Ukrainian pupils also seem, on balance, to be stronger at maths and display a mastery of numbers that puts them in advance of where Irish students are, several teachers say.

“Our teachers do certainly say they are very, very strong at maths and science. We’ve see that,” says Tobin.

West agrees: “Maths is strong – and some of the methods they use are very different in areas like long division, for example.”

On the downside, Mahdyk says, Ukrainian schools are saddled with large class sizes – often up to 40 pupils – and a system that can heap pressure on the shoulders of students at an early age.

“We’re in the process of changing the education system to make it less stressful with less pressure... I notice here that children are happier to attend school. They know they will be met a smile and teachers are very kind to them. There’s no pressure and no shouting, but classes are still well behaved.”

She also praises the Irish system’s emphasis on subject choice at second level; in Ukraine, she says, subjects such as science and biology are often mandatory.

At second level, schools also have good news to report on how students are settling in, though their needs can be more complex.

Trinity Comprehensive School in Ballymun was one of the first to enrol Ukrainian pupils. Principal Frances Neary says transition year (TY), in particular, has helped new arrivals to adjust and make connections in the wider community.

“It made sense for many of the pupils to go into TY because there isn’t academic pressure and we could focus on the students developing positive relationships with their peers. It’s worked out really well,” she says.

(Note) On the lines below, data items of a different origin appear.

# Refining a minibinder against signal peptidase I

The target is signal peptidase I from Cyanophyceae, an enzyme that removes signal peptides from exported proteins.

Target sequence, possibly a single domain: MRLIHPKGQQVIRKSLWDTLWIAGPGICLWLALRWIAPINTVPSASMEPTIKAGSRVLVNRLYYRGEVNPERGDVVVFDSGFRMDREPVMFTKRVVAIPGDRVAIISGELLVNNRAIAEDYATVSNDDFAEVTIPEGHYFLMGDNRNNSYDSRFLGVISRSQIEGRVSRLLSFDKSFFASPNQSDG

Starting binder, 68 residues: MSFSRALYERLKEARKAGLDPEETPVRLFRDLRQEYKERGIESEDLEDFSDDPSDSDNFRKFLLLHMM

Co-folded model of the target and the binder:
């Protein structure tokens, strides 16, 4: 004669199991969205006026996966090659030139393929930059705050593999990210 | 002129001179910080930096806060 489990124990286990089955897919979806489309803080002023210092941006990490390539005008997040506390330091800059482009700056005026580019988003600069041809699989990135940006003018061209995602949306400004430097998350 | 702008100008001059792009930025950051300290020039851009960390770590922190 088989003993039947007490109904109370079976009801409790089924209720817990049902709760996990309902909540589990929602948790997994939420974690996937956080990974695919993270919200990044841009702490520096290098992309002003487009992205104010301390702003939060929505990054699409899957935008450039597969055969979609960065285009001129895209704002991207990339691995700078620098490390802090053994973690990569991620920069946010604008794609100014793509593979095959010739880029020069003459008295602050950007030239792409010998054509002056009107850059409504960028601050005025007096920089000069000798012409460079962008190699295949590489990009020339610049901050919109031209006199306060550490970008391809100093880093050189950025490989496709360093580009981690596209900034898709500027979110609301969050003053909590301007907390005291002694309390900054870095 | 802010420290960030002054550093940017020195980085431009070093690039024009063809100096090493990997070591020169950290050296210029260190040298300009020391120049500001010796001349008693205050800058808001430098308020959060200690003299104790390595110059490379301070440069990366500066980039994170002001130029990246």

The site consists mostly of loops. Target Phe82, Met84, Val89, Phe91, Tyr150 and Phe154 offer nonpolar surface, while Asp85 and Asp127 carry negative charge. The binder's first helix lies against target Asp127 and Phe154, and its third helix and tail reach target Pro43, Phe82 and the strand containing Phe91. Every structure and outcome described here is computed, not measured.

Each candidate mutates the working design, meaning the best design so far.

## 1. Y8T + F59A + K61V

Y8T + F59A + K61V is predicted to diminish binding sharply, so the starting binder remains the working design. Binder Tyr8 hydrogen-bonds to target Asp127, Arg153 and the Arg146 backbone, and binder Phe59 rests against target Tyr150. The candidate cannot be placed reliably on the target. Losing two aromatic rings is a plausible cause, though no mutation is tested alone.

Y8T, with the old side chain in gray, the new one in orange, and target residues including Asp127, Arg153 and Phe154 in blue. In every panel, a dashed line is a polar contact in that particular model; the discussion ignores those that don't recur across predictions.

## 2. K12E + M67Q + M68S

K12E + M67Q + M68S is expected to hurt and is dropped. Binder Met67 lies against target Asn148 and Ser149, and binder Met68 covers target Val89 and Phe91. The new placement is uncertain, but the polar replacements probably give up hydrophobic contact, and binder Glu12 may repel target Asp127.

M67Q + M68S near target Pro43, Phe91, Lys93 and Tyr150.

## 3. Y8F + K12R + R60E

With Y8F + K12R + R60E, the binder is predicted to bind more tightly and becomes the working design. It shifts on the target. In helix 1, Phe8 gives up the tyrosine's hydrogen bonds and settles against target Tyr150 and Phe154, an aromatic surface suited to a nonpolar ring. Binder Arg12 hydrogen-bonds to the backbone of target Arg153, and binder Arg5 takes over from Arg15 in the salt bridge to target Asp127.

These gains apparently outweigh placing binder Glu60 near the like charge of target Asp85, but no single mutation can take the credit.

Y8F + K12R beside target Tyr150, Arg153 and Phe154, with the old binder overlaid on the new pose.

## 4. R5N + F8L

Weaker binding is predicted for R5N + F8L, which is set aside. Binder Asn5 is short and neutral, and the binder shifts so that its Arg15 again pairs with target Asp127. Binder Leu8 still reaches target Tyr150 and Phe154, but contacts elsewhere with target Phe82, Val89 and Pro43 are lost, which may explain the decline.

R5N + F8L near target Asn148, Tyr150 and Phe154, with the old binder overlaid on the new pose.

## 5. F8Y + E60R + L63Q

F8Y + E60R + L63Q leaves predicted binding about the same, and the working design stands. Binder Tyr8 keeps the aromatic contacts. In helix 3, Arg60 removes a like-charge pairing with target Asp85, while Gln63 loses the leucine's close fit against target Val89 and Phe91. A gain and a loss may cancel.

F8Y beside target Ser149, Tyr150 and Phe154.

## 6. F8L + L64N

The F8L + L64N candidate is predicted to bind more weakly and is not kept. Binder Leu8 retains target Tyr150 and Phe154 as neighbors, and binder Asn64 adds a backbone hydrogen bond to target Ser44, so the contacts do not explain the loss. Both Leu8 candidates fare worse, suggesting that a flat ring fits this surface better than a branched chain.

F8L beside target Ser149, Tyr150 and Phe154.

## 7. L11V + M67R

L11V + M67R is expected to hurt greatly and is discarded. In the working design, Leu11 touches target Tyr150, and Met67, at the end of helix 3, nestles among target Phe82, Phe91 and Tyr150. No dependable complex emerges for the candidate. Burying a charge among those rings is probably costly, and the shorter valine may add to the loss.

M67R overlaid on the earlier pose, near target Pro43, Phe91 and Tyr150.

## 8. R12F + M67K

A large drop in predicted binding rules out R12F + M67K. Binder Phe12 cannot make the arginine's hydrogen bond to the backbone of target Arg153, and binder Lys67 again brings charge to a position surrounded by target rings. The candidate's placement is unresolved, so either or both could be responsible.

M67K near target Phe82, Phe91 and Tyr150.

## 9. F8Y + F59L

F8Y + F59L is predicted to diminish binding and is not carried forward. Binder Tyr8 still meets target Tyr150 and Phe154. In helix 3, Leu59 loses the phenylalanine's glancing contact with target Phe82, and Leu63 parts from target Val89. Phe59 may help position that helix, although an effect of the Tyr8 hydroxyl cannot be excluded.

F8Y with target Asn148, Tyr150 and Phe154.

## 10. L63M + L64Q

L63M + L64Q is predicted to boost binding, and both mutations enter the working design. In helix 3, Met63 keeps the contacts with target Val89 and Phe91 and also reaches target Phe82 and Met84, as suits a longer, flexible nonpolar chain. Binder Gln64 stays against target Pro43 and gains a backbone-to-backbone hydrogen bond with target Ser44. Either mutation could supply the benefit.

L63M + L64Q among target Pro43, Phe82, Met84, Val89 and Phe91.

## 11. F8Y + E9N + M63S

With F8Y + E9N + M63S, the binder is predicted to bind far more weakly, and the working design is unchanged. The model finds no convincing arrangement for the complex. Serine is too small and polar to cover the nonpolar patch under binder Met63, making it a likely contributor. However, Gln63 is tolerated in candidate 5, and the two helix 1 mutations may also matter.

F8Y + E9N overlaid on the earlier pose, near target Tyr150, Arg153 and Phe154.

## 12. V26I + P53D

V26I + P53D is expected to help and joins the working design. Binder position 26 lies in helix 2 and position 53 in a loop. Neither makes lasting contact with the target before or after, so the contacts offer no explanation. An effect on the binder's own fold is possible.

The school has a buddy system that helps to immerse new students in school life, while it has an extensive learning support team that is providing English language tuition to the new arrivals.

Among the few grumbles from schools when it comes to the State’s response to new arrivals from Ukraine are decisions by housing authorities to move families to different areas after they have put down roots in a school.

Some schools also complain that the speedy response to Ukrainian arrivals highlights a “two-tier” system that is less responsive to the needs of other refugees. Education officials say these issues are being worked out.

As happy as many Ukrainian students are in the Irish system, Mahdyk says all students ultimately want to return home sooner rather than later. She continues to teach some of her pupils in Irpin online.

“We all hope that one day we can return to live in a peaceful, independent country,” she says. “We all want to come home to help rebuild our society. I think our society will be ever more united. We all want the same – to live in peace.”